For the 5 to 10 percent of Americans who have dyslexia, reading can be a maddening experience of flipped, reversed, or unrecognizable letters. “It’s total frustration. You read a word and one letter is turned around so the whole thing doesn’t make sense,” said Christian Boer, who has dyslexia. “Your eyes scan the word again and again trying to comprehend it.”
Boer, a graphic designer based in the Netherlands, decided to design his own font specifically for those with dyslexia called Dyslexie, which was recently made available for free download on his website (watch the video below to see what it looks like). Other designers have created another new font called OpenDyslexic, which can also be downloaded for free.
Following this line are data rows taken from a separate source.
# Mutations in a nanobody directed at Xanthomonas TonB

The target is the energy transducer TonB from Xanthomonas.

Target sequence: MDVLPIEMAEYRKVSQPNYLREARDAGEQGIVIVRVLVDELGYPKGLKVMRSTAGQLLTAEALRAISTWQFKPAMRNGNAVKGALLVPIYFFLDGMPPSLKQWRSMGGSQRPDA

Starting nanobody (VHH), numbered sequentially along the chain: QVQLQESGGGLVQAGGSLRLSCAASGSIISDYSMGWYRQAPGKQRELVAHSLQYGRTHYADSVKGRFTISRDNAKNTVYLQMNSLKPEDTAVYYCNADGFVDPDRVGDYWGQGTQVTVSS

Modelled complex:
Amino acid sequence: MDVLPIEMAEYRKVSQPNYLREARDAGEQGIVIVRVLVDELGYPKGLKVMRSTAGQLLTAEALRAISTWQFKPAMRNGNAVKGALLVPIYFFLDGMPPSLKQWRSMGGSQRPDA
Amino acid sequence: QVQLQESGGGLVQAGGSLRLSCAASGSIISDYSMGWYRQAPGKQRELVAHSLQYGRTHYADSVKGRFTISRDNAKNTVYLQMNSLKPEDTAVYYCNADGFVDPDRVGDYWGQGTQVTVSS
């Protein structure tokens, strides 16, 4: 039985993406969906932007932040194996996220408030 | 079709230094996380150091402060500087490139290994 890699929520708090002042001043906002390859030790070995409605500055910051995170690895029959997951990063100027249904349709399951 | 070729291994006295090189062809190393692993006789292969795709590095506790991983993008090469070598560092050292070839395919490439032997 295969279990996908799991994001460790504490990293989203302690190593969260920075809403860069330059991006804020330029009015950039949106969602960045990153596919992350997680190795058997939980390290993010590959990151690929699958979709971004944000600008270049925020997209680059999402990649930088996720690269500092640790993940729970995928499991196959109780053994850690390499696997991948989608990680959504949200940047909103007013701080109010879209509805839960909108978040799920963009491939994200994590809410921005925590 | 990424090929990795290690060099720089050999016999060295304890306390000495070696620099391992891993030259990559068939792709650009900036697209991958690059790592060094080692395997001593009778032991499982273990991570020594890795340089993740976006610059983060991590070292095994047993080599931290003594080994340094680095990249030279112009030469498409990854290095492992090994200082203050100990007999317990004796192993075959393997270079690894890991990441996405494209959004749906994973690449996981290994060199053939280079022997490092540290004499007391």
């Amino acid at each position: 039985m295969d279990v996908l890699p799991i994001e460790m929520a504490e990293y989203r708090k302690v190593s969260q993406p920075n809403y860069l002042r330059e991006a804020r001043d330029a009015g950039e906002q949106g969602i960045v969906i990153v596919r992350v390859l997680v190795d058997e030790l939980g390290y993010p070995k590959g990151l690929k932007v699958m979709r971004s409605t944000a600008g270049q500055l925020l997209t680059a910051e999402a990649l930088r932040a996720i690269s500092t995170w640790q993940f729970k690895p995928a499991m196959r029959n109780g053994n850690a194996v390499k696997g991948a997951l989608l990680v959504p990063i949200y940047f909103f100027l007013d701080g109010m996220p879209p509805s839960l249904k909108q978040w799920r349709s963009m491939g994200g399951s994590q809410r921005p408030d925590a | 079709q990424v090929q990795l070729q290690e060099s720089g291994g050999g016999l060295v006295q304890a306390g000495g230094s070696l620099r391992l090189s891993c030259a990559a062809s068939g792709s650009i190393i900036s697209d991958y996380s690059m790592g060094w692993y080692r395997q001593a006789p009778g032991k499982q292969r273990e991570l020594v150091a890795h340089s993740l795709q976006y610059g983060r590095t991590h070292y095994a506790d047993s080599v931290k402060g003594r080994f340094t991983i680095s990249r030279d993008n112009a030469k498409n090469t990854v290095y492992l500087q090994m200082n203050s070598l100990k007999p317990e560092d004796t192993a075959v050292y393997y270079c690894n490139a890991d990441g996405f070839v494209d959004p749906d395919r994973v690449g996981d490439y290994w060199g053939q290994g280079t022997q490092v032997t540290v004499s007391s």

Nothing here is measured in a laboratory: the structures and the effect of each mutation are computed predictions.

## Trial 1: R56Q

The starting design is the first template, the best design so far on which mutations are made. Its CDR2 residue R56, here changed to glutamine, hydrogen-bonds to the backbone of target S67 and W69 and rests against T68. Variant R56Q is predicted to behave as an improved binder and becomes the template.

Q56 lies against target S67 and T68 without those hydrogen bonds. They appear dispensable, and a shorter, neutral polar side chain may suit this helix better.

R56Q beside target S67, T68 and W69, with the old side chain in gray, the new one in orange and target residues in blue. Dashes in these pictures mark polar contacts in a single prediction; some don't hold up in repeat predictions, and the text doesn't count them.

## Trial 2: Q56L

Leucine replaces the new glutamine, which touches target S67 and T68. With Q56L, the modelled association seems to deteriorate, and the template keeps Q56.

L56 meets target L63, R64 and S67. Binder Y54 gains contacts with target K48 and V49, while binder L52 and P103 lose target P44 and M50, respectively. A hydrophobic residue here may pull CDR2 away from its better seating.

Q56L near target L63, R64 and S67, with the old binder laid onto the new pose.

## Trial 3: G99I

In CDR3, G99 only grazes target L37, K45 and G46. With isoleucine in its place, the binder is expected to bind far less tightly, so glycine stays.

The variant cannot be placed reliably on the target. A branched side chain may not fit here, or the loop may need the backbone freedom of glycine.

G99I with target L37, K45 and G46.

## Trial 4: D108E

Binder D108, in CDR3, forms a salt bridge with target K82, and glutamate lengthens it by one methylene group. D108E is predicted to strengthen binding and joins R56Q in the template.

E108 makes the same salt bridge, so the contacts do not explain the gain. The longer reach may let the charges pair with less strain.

Both are based on similar concepts that potentially make it easier to discern letters — such as wider spacing between letters and weighted bottoms to indicate direction — and help those with dyslexia not confuse an “n” with a “u,” for example.
“I’ve gotten a lot of positive reactions,” Boer said. “A woman who is 68 said it felt like her eyes were opened for the first time.” Parents have told him that their children finally feel comfortable reading books, albeit those that use the font in paper or electronic format.
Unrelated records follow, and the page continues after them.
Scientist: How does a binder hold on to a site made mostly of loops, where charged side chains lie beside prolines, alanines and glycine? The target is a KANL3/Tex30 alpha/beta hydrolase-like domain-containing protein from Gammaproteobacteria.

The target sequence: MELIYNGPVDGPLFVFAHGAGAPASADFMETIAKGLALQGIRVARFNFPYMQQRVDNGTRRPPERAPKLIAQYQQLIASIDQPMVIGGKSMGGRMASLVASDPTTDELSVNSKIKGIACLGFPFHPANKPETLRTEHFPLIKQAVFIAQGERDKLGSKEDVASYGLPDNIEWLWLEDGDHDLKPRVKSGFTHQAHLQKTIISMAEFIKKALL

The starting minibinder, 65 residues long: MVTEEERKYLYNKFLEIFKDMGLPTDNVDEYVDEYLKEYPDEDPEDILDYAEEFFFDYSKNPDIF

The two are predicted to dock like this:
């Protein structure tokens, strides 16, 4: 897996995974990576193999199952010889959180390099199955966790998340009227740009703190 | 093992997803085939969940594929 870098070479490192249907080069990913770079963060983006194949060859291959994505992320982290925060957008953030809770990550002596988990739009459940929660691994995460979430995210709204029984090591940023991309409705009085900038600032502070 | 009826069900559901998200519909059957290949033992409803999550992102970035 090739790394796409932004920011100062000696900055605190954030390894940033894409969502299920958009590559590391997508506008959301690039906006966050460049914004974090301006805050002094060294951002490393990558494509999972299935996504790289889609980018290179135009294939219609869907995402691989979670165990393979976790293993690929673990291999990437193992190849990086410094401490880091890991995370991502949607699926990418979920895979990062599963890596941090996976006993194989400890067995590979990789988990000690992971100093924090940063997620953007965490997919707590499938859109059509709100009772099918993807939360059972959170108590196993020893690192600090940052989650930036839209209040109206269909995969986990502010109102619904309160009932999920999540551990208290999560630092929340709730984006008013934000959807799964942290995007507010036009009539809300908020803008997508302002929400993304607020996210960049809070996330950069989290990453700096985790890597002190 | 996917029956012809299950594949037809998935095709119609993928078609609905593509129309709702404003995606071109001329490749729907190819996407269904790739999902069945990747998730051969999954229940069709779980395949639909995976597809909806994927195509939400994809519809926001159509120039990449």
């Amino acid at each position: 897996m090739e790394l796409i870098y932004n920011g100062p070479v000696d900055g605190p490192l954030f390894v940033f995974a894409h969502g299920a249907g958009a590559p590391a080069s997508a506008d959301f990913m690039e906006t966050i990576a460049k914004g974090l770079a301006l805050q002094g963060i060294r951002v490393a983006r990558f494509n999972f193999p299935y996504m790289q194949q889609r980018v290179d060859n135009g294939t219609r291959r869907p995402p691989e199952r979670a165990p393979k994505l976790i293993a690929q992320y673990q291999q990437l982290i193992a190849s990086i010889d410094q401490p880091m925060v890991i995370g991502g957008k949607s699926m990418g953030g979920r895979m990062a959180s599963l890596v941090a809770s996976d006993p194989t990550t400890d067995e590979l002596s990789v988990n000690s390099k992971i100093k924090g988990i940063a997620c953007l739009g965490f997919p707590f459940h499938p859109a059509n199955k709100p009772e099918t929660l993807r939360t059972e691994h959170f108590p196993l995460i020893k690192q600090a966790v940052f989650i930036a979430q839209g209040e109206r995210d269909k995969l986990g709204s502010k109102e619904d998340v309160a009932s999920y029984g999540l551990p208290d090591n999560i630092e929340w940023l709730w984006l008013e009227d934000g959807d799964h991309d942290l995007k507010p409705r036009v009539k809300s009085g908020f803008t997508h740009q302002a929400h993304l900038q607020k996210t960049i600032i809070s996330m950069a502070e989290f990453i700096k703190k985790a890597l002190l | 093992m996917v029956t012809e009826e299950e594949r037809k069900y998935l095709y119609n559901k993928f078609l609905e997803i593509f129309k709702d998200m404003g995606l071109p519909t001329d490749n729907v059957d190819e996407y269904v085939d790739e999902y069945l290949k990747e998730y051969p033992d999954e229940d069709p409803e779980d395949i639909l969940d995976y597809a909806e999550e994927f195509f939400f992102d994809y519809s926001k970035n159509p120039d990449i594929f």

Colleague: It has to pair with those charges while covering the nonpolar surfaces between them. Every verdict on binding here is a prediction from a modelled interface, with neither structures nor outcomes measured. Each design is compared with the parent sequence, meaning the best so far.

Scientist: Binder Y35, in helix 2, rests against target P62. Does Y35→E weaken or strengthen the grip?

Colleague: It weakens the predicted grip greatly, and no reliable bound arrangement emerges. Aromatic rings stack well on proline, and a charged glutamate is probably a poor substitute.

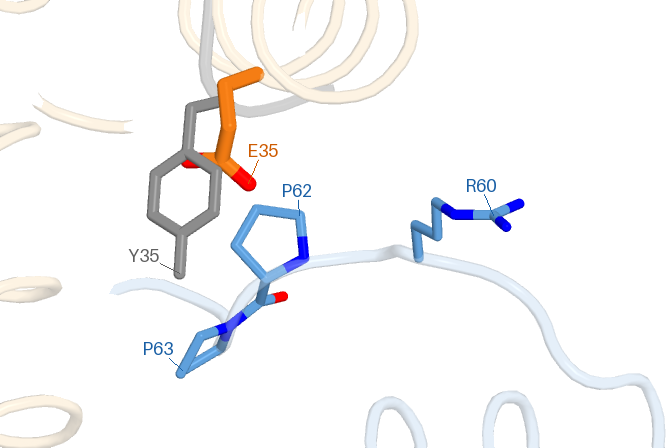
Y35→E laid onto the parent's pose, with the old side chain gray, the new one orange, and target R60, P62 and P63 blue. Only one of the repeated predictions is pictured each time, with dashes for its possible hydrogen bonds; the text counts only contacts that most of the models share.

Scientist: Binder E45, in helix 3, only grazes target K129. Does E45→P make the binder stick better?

Companies such as Shell, KLM, Citibank, Pixar, Nintendo, and Talpa have purchased his font for their workers to use.
While downloading a new font may seem like a simple fix for dyslexia, experts in the field caution that more research is needed to determine whether such a change really works.
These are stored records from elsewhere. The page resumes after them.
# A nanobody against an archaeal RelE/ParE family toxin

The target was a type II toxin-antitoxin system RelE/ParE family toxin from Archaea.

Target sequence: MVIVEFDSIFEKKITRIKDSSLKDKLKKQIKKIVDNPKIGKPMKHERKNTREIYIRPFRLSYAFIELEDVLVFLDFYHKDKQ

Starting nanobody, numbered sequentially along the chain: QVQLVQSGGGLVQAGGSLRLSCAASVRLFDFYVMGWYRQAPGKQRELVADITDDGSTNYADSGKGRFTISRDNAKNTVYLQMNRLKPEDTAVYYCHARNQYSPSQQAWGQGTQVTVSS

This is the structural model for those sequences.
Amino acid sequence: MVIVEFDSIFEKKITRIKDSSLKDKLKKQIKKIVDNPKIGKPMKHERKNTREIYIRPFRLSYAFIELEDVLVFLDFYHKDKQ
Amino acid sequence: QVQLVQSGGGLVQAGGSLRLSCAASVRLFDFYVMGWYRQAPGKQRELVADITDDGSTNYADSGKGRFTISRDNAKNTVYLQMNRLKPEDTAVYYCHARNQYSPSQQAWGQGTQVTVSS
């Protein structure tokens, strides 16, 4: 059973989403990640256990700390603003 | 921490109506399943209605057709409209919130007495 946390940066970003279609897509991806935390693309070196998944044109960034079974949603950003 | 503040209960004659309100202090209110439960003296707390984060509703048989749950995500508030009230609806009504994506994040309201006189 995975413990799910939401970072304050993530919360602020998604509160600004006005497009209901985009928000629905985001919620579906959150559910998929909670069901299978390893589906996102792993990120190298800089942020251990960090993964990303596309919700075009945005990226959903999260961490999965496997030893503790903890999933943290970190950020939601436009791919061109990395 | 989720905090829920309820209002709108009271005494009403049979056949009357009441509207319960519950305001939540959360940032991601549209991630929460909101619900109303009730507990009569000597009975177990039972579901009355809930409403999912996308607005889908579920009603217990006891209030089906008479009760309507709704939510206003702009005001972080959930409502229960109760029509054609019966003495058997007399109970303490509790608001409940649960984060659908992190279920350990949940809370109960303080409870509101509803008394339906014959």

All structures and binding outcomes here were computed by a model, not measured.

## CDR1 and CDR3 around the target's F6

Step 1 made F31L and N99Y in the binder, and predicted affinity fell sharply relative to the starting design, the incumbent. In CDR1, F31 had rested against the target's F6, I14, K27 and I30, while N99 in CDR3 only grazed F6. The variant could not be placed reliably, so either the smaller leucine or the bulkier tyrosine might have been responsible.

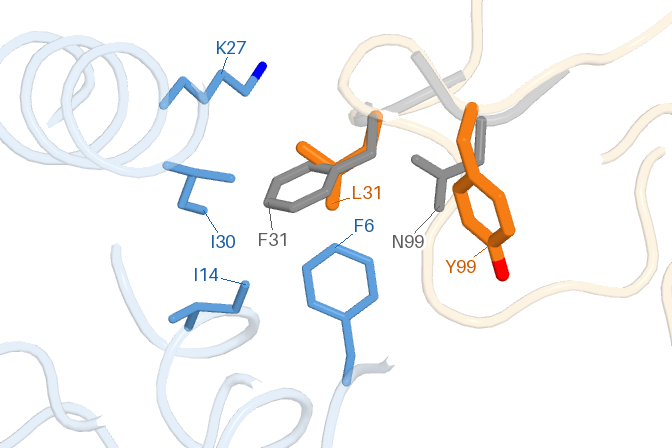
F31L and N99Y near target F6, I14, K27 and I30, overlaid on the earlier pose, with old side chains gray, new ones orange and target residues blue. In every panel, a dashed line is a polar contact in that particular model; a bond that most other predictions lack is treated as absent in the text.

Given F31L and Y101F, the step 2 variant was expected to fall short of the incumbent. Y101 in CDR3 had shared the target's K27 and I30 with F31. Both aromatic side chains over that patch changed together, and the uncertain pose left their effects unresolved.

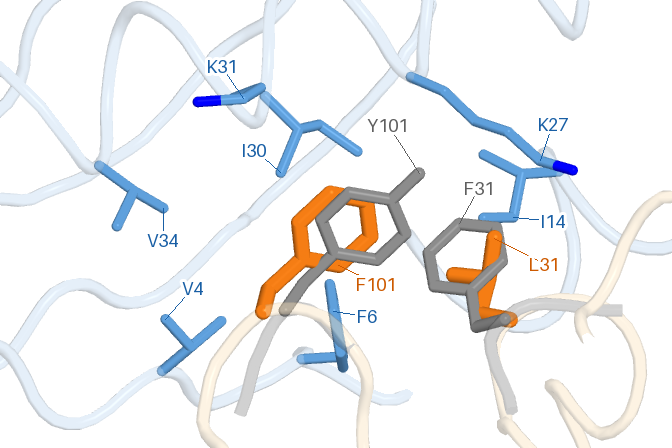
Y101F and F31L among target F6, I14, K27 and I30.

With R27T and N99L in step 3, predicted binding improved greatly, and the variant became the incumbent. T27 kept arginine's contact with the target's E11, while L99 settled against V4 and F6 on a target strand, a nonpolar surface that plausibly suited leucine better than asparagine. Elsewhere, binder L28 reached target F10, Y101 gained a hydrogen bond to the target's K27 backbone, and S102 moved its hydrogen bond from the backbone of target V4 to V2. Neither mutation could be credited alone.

“Formatting changes in general do make a difference,” said Matthew Schneps, a former astrophysicist who now directs the laboratory for visual learning at the Univerity of Massachusetts Boston. “It helps people with dyslexia read more quickly and comprehend better, but not everyone benefits.”
He published a study last year involving 103 Massachusetts high school students with dyslexia, which found that reading text on a small electronic screen — a few lines at a time — helped increase reading speed and comprehension compared to reading numerous lines of text at once on a book page or computer monitor. Schneps, who has dyslexia, designed the study after accidentally discovering that it was easier for him to read scientific papers on his smartphone.
Rigorous studies testing the new fonts designed for dyslexia are lacking, Schneps said. He is currently conducting research on teens and young adults to see whether fonts with weighted bottoms, less symmetrical shapes, and more spacing improves reading efficiency. The study will use eye tracking to see whether a word needs to be scanned more than once. Boer said French researchers are set to publish results on a similarly-designed study using his Dyslexie font within the next few months.
“Some people will find improvement with new fonts,” Schneps said, “while others won’t because there are different causes of dyslexia involving different brain regions.” But there’s no harm in people testing whether a font works for them individually by giving it a try, he added.
“For me, I prefer a font I’m more familiar with,” Schneps said. “But I’m old, and if I introduce something different, it’s hard for my brain to get used to.”